TRUST ME, I’M A PHOTOGRAPH
By MICHAEL PERKINS
OVER THE YEARS, YOU AND I HAVE SHARED MANY DISCUSSIONS on the meaning of the old saw “the camera doesn’t lie”, which just may be the most ridiculous utterance in the history of photography. So let me warm myself on a chill winter Sunday by heaping more fuel on the fire.
Whatever your concept of objective truth, it must be evident to anyone who’s ever taken pictures that there is an unbridgeable gap between what the looking-machine sees and what it is able to convey. Some of this gap is purely technical, due to the limits of the science of abstracting and stopping time and trapping it inside a box.
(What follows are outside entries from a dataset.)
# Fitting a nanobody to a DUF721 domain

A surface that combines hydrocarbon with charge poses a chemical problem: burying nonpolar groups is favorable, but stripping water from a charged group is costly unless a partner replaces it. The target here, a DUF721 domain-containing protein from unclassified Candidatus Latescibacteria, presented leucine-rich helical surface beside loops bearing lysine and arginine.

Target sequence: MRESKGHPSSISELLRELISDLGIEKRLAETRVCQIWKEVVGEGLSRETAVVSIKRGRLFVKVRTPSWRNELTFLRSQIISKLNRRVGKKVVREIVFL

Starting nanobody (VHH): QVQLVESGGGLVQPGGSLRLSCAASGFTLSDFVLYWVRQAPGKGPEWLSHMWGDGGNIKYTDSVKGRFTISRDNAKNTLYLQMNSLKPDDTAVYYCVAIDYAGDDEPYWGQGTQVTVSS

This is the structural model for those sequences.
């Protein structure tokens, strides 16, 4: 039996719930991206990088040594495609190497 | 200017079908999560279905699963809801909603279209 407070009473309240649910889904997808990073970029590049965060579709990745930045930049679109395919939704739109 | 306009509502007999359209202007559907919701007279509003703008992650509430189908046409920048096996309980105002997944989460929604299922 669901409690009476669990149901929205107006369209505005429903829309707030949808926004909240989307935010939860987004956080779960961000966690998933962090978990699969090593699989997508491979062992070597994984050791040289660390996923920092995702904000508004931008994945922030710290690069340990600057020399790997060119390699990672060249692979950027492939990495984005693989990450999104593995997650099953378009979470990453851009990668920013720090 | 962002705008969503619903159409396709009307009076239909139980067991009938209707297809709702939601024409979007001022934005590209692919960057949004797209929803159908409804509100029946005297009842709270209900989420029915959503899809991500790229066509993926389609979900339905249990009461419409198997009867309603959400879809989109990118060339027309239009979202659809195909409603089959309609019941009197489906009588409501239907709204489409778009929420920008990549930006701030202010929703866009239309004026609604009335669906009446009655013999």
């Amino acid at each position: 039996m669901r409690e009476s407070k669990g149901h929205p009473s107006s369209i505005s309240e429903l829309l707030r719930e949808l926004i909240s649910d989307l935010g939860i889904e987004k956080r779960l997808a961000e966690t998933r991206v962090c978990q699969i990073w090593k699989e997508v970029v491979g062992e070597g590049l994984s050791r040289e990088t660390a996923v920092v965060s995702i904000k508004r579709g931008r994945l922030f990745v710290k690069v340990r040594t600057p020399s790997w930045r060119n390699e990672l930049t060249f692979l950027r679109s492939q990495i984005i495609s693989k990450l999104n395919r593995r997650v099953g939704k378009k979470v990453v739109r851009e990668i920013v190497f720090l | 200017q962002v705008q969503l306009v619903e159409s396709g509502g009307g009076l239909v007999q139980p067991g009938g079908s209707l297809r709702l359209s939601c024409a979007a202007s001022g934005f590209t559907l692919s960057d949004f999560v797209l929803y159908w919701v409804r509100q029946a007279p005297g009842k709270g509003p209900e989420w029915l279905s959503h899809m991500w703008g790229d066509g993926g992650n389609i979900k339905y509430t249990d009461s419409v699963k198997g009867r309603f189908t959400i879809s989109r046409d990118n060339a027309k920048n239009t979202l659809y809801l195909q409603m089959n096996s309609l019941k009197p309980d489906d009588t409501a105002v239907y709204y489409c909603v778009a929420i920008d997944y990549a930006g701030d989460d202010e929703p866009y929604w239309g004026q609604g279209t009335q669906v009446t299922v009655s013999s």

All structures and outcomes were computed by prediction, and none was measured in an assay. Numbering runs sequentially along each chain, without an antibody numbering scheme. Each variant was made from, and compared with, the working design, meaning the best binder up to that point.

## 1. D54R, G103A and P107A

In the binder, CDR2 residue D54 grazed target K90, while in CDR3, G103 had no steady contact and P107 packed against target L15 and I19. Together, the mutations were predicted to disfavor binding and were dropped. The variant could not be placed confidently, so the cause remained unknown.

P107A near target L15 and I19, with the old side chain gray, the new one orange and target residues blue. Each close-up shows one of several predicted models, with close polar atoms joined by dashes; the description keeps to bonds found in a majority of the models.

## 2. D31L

And some of it happens because the initial narrator in a photographic tale is the photographer himself, and God knows our veracity varies wildly person-to-person.
That is, we are, to one degree or another, liars.
In the 19th-century, the “doesn’t lie” maxim was likely borne of people trying to initially champion the camera, not as a cruel assassin to painting, but as yet another proof that the industrial age, with all its new tools for measurement and calibration of all human activities, had produced yet another marvel, a miraculous device that could faithfully record any event with the precision of a seismograph or a microscope. It was an argument for welcoming the camera into the pantheon of scientific instruments. But such a boast turned a blind eye to the fact that, from day one, photographers were using images to distort and deceive, as well as to inspire or create.
Part of the photograph’s power to lie is fed by our refusal to believe that it can lie in the first place. How can this be? We logically know, centuries on, that it is, at best, a flawed arbiter of fact. We have seen how easy it can be pressed into the service of tyrants and dictators, how truth itself can become contorted into whatever contour we want to serve our needs, aided in part by the “evidence” of the camera. And yet, we emotionally invest belief in photographs, instead of seeing them as merely interpretative, like painting or music. Ironically, we even take obviously manipulated images, such as the carousel seen here (a montage of nearly a dozen separate frames, with plenty of color and texture tampering added) and grant that, by virtue of not being “real”, actually reveal something that a mere documentary picture might not. Try to figure that one out.
In an era in which truth is, as Lewis Carroll’s Humpty Dumpty said, whatever we say it is, it’s good to recall that a picture is only a picture, made by people, whose motives and agendas are inevitably part of the creative process. They can testify to both truth and lies, and we should never be passive in how we take in their information.